The risk of injury and death go hand in hand with many types of jobs, not least of which are those working in and around electricity and electrical equipment.
Worldwide, thousands lose their lives on the job through inadequate safety measures, poor training, lack of availability of facilities, not having safety tools, or not using them correctly.
Electrical safety is the responsibility of both employer and the employee.
Potential Hazards And Their Identification
- Use of outdated or irrelevant equipment
- Work being done in a confined space
- Electric flaws causing a fire or an explosion
- Electric shock from direct or indirect contact
- No separation of circuits from switches
- Lack of early danger signs, like odour or appearance
- Poor work environment
Top 5 Safety Tips
Although working with electricity is extremely dangerous, working with safety in the forefront of your mind will minimise potential risks. The Australian Government has been a strong advocate for these safety measures and they should not be taken lightly.
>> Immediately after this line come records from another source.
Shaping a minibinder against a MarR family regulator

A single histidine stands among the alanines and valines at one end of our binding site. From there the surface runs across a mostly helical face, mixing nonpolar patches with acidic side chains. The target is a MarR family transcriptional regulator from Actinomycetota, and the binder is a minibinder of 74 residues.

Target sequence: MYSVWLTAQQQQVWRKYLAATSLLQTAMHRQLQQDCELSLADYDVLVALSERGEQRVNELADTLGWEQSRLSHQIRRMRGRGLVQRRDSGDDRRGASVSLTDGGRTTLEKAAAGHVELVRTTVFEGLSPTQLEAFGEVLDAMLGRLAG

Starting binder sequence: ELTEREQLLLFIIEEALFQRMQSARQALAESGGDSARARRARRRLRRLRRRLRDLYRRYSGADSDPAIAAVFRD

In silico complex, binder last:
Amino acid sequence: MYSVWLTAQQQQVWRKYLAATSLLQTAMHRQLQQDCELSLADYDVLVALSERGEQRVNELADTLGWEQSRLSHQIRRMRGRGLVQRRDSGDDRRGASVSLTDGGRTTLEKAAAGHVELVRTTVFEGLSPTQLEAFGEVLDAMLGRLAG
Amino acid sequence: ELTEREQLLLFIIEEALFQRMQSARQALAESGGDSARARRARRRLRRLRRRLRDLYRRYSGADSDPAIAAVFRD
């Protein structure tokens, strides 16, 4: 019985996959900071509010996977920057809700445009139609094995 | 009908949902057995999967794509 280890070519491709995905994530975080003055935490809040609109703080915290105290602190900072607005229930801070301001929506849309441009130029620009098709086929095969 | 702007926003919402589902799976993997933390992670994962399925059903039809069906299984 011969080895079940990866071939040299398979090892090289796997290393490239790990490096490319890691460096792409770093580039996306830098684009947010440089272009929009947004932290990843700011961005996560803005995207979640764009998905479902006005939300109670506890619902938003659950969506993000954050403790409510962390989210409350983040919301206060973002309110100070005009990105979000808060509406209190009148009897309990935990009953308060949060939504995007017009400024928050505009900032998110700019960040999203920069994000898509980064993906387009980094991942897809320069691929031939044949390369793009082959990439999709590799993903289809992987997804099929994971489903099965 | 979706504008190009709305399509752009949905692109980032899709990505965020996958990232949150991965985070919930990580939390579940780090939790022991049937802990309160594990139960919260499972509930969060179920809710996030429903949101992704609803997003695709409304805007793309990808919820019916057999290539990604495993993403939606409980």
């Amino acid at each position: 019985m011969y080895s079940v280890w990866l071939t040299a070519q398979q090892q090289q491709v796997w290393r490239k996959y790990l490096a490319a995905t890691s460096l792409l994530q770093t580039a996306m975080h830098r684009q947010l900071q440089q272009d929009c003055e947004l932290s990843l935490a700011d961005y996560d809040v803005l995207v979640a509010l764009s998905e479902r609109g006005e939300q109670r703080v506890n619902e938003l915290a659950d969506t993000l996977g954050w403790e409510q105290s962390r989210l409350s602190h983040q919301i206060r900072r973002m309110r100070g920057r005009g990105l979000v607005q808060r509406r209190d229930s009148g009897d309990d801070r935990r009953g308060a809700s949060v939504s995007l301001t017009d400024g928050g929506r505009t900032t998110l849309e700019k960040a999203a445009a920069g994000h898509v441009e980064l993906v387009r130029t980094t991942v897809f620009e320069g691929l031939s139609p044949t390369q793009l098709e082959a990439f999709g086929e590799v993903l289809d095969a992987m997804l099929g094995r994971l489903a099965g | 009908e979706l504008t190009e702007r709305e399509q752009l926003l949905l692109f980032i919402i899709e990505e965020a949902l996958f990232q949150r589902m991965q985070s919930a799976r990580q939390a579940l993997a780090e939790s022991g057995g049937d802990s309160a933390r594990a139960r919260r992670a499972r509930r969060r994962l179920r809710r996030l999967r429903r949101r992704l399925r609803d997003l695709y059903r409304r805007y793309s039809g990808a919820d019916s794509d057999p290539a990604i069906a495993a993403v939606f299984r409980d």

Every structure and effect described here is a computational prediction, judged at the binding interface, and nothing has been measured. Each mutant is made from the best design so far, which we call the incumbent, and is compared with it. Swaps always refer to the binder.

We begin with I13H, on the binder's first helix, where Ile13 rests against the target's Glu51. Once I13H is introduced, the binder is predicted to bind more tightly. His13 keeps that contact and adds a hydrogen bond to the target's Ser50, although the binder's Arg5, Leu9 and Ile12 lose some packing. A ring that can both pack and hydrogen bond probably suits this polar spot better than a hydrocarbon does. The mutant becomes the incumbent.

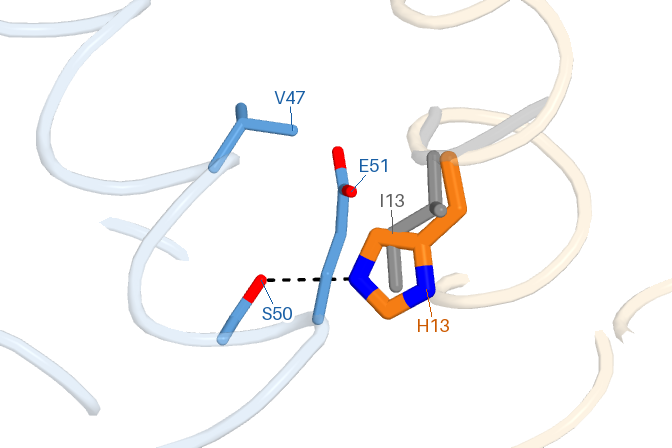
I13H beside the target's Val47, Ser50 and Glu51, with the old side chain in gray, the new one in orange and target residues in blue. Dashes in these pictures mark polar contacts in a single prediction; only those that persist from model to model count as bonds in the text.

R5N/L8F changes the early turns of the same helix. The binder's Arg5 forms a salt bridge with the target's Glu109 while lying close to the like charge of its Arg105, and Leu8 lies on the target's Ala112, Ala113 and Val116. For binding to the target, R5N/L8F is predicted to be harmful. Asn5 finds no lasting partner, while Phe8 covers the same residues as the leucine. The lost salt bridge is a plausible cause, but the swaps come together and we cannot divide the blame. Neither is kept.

Water And Electricity Don’t Mix
We teach our children that water and electricity are a deadly combination, but with deadlines and distractions, it’s easier to overlook water hazards.
Obviously, keep your hands dry but more so, keep an eye out for possible contact with liquids.
Ensure that each and every switch is off and mains disconnected before starting work.
Check the main socket and all the breakers. Even a minor electric shock has the potential to cause heart failure.
Wear Safety Clothing
Electricians need to wear protective clothing be using up to date safety equipment including, helmets, glasses, insulating glasses, grounding devices, safety mats and covers.
Any electrician as an employee must make sure he is provided with all legally required safeguard equipment and should refuse to work if they’ve not been made available.
The number of accidents and deaths among unprofessional and poorly trained electricians continues to increase. This isn’t necessarily the fault of the industry. Industry has invested millions of dollars into everything from on the job training, the use of safety signs, record keeping and more.
Many institutions and organisations are providing professional, high-quality training for new and even experienced electricians. In some cases, where underground lines may be an issue, additional expertise in engineering or Ground Stabilisation Systems may be required.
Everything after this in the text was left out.